■ **What you need to do**
Look through the entries below. Report each line that has the word "side" in it.

■ **Items listed in a dataset**
---------------
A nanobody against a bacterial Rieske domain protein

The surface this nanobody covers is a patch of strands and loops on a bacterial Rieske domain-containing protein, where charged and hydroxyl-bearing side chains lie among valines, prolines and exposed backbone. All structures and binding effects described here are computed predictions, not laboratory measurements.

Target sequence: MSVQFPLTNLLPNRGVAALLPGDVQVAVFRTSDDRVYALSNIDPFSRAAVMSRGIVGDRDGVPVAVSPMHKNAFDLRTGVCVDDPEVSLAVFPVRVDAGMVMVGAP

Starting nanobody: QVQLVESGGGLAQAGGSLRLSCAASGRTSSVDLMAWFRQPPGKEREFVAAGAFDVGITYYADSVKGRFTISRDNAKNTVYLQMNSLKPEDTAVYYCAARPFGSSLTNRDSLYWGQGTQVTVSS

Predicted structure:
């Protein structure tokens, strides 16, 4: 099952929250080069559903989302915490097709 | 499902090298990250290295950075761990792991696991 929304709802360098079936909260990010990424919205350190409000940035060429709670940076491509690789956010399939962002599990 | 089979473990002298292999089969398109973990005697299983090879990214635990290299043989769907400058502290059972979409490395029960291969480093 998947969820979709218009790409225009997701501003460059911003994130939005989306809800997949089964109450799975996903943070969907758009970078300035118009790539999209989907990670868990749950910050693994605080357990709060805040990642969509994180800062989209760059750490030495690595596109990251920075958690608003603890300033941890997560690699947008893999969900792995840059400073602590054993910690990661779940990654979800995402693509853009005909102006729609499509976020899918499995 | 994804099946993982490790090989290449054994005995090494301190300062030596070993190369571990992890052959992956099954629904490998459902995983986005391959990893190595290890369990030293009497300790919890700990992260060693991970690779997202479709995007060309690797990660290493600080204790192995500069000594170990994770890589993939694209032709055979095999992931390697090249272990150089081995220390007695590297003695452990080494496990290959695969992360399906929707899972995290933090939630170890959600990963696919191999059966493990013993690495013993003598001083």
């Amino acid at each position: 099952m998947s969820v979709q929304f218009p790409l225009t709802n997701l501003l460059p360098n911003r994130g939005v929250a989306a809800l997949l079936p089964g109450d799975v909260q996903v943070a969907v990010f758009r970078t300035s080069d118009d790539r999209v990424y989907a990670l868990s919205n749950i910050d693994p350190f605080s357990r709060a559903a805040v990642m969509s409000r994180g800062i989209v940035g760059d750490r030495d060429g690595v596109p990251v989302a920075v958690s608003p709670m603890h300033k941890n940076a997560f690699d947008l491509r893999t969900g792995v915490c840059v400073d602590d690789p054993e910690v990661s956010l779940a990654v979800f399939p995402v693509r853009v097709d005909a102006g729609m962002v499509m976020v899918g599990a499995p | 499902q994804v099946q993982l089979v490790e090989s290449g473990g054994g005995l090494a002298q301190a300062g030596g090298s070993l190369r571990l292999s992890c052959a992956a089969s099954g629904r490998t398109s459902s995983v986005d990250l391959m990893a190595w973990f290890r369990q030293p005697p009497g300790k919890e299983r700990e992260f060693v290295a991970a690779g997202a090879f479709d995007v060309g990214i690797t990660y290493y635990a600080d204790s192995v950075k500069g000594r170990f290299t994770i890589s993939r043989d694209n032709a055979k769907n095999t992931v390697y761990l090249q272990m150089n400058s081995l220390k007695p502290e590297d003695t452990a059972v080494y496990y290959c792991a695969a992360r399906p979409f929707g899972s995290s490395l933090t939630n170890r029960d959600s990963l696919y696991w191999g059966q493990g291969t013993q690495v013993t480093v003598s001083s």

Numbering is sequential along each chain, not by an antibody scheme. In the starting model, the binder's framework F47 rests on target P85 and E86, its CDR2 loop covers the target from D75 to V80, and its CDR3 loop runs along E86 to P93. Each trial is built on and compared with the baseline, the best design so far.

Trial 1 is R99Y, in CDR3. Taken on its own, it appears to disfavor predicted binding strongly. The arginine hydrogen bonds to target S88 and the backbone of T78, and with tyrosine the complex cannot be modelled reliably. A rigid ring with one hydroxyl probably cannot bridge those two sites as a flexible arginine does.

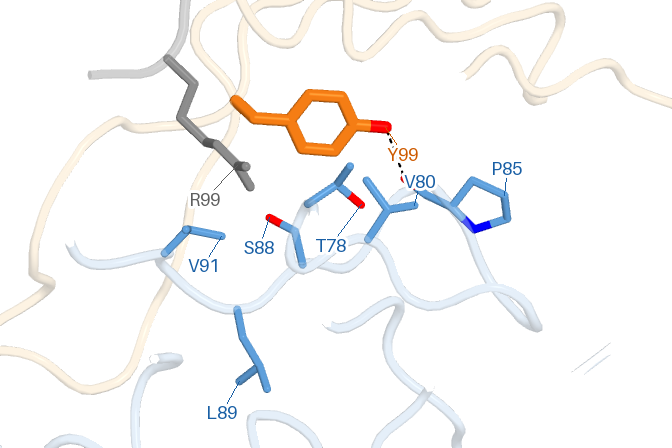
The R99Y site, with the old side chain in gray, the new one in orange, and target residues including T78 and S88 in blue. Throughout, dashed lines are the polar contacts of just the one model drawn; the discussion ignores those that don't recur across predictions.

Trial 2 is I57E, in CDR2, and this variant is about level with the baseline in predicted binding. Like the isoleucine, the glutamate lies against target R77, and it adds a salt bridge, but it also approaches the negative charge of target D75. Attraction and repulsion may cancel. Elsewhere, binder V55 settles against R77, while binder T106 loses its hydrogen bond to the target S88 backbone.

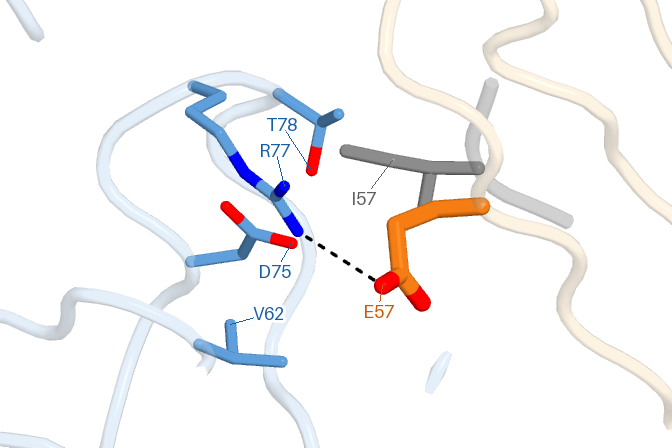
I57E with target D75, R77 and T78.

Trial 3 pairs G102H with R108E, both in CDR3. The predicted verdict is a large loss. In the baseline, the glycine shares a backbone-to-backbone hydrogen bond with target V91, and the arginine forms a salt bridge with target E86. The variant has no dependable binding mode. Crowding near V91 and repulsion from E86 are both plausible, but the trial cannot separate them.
---------------
■ **Solved exercise**
The surface this nanobody covers is a patch of strands and loops on a bacterial Rieske domain-containing protein, where charged and hydroxyl-bearing side chains lie among valines, prolines and exposed backbone. All structures and binding effects described here are computed predictions, not laboratory measurements.
The R99Y site, with the old side chain in gray, the new one in orange, and target residues including T78 and S88 in blue. Throughout, dashed lines are the polar contacts of just the one model drawn; the discussion ignores those that don't recur across predictions.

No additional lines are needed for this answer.